━━ Records for the task ━━

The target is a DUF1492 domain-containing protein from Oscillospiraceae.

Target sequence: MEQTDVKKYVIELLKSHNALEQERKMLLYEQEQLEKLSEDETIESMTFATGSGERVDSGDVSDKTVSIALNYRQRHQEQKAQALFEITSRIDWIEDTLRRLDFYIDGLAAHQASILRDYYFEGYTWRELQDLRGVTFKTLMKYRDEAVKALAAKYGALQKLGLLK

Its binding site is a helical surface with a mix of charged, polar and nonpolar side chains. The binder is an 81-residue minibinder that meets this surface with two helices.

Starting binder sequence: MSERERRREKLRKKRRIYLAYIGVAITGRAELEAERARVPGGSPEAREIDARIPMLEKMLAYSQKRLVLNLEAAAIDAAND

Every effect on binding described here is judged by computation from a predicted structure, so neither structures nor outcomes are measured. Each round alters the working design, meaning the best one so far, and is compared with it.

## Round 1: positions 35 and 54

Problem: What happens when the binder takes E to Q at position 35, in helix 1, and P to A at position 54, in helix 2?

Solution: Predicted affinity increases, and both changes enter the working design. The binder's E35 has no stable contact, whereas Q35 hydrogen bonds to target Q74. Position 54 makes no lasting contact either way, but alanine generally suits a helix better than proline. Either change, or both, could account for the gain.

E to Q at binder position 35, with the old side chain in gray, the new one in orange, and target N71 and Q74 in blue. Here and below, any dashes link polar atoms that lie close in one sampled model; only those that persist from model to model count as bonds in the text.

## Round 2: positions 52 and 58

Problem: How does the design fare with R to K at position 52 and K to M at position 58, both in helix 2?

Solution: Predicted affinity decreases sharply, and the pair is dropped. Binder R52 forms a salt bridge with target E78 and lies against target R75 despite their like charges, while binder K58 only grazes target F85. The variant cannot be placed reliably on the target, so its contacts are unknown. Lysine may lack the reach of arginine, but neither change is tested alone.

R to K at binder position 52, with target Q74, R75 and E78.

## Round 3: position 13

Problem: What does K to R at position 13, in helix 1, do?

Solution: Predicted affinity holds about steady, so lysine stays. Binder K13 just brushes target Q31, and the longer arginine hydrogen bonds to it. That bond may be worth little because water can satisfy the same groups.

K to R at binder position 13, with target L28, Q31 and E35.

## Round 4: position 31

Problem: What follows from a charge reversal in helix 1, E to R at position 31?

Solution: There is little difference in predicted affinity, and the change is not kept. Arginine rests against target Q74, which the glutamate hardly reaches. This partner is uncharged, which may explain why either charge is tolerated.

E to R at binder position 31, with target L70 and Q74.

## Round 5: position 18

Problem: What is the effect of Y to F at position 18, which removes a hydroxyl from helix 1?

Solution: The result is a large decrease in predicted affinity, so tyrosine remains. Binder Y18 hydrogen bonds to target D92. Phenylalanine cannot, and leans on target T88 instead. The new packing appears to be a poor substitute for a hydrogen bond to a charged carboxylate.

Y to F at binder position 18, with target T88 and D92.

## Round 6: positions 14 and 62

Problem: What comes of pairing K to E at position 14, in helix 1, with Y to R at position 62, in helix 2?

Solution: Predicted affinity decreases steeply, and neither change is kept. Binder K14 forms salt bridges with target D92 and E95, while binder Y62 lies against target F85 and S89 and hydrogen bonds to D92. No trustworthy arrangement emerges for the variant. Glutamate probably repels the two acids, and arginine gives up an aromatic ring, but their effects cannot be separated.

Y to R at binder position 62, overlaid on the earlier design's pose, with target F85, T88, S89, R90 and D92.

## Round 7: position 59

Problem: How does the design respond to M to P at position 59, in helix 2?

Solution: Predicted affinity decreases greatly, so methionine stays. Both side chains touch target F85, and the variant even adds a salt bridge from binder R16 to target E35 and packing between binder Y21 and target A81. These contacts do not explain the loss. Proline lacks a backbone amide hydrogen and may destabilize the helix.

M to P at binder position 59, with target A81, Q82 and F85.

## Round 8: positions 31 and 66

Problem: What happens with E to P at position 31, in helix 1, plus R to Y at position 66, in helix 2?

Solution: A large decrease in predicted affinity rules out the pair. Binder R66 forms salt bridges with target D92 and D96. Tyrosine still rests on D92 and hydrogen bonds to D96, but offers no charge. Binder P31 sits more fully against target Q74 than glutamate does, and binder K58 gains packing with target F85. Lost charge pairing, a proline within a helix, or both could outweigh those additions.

━━━

## Aim of the exercise
Each line of the material above must be retyped precisely.

## Reply
The target is a DUF1492 domain-containing protein from Oscillospiraceae.

Target sequence: MEQTDVKKYVIELLKSHNALEQERKMLLYEQEQLEKLSEDETIESMTFATGSGERVDSGDVSDKTVSIALNYRQRHQEQKAQALFEITSRIDWIEDTLRRLDFYIDGLAAHQASILRDYYFEGYTWRELQDLRGVTFKTLMKYRDEAVKALAAKYGALQKLGLLK

Its binding site is a helical surface with a mix of charged, polar and nonpolar side chains. The binder is an 81-residue minibinder that meets this surface with two helices.

Starting binder sequence: MSERERRREKLRKKRRIYLAYIGVAITGRAELEAERARVPGGSPEAREIDARIPMLEKMLAYSQKRLVLNLEAAAIDAAND

Every effect on binding described here is judged by computation from a predicted structure, so neither structures nor outcomes are measured. Each round alters the working design, meaning the best one so far, and is compared with it.

## Round 1: positions 35 and 54

Problem: What happens when the binder takes E to Q at position 35, in helix 1, and P to A at position 54, in helix 2?

Solution: Predicted affinity increases, and both changes enter the working design. The binder's E35 has no stable contact, whereas Q35 hydrogen bonds to target Q74. Position 54 makes no lasting contact either way, but alanine generally suits a helix better than proline. Either change, or both, could account for the gain.

E to Q at binder position 35, with the old side chain in gray, the new one in orange, and target N71 and Q74 in blue. Here and below, any dashes link polar atoms that lie close in one sampled model; only those that persist from model to model count as bonds in the text.

## Round 2: positions 52 and 58

Problem: How does the design fare with R to K at position 52 and K to M at position 58, both in helix 2?

Solution: Predicted affinity decreases sharply, and the pair is dropped. Binder R52 forms a salt bridge with target E78 and lies against target R75 despite their like charges, while binder K58 only grazes target F85. The variant cannot be placed reliably on the target, so its contacts are unknown. Lysine may lack the reach of arginine, but neither change is tested alone.

R to K at binder position 52, with target Q74, R75 and E78.

## Round 3: position 13

Problem: What does K to R at position 13, in helix 1, do?

Solution: Predicted affinity holds about steady, so lysine stays. Binder K13 just brushes target Q31, and the longer arginine hydrogen bonds to it. That bond may be worth little because water can satisfy the same groups.

K to R at binder position 13, with target L28, Q31 and E35.

## Round 4: position 31

Problem: What follows from a charge reversal in helix 1, E to R at position 31?

Solution: There is little difference in predicted affinity, and the change is not kept. Arginine rests against target Q74, which the glutamate hardly reaches. This partner is uncharged, which may explain why either charge is tolerated.

E to R at binder position 31, with target L70 and Q74.

## Round 5: position 18

Problem: What is the effect of Y to F at position 18, which removes a hydroxyl from helix 1?

Solution: The result is a large decrease in predicted affinity, so tyrosine remains. Binder Y18 hydrogen bonds to target D92. Phenylalanine cannot, and leans on target T88 instead. The new packing appears to be a poor substitute for a hydrogen bond to a charged carboxylate.

Y to F at binder position 18, with target T88 and D92.

## Round 6: positions 14 and 62

Problem: What comes of pairing K to E at position 14, in helix 1, with Y to R at position 62, in helix 2?

Solution: Predicted affinity decreases steeply, and neither change is kept. Binder K14 forms salt bridges with target D92 and E95, while binder Y62 lies against target F85 and S89 and hydrogen bonds to D92. No trustworthy arrangement emerges for the variant. Glutamate probably repels the two acids, and arginine gives up an aromatic ring, but their effects cannot be separated.

Y to R at binder position 62, overlaid on the earlier design's pose, with target F85, T88, S89, R90 and D92.

## Round 7: position 59

Problem: How does the design respond to M to P at position 59, in helix 2?

Solution: Predicted affinity decreases greatly, so methionine stays. Both side chains touch target F85, and the variant even adds a salt bridge from binder R16 to target E35 and packing between binder Y21 and target A81. These contacts do not explain the loss. Proline lacks a backbone amide hydrogen and may destabilize the helix.

M to P at binder position 59, with target A81, Q82 and F85.

## Round 8: positions 31 and 66

Problem: What happens with E to P at position 31, in helix 1, plus R to Y at position 66, in helix 2?

Solution: A large decrease in predicted affinity rules out the pair. Binder R66 forms salt bridges with target D92 and D96. Tyrosine still rests on D92 and hydrogen bonds to D96, but offers no charge. Binder P31 sits more fully against target Q74 than glutamate does, and binder K58 gains packing with target F85. Lost charge pairing, a proline within a helix, or both could outweigh those additions.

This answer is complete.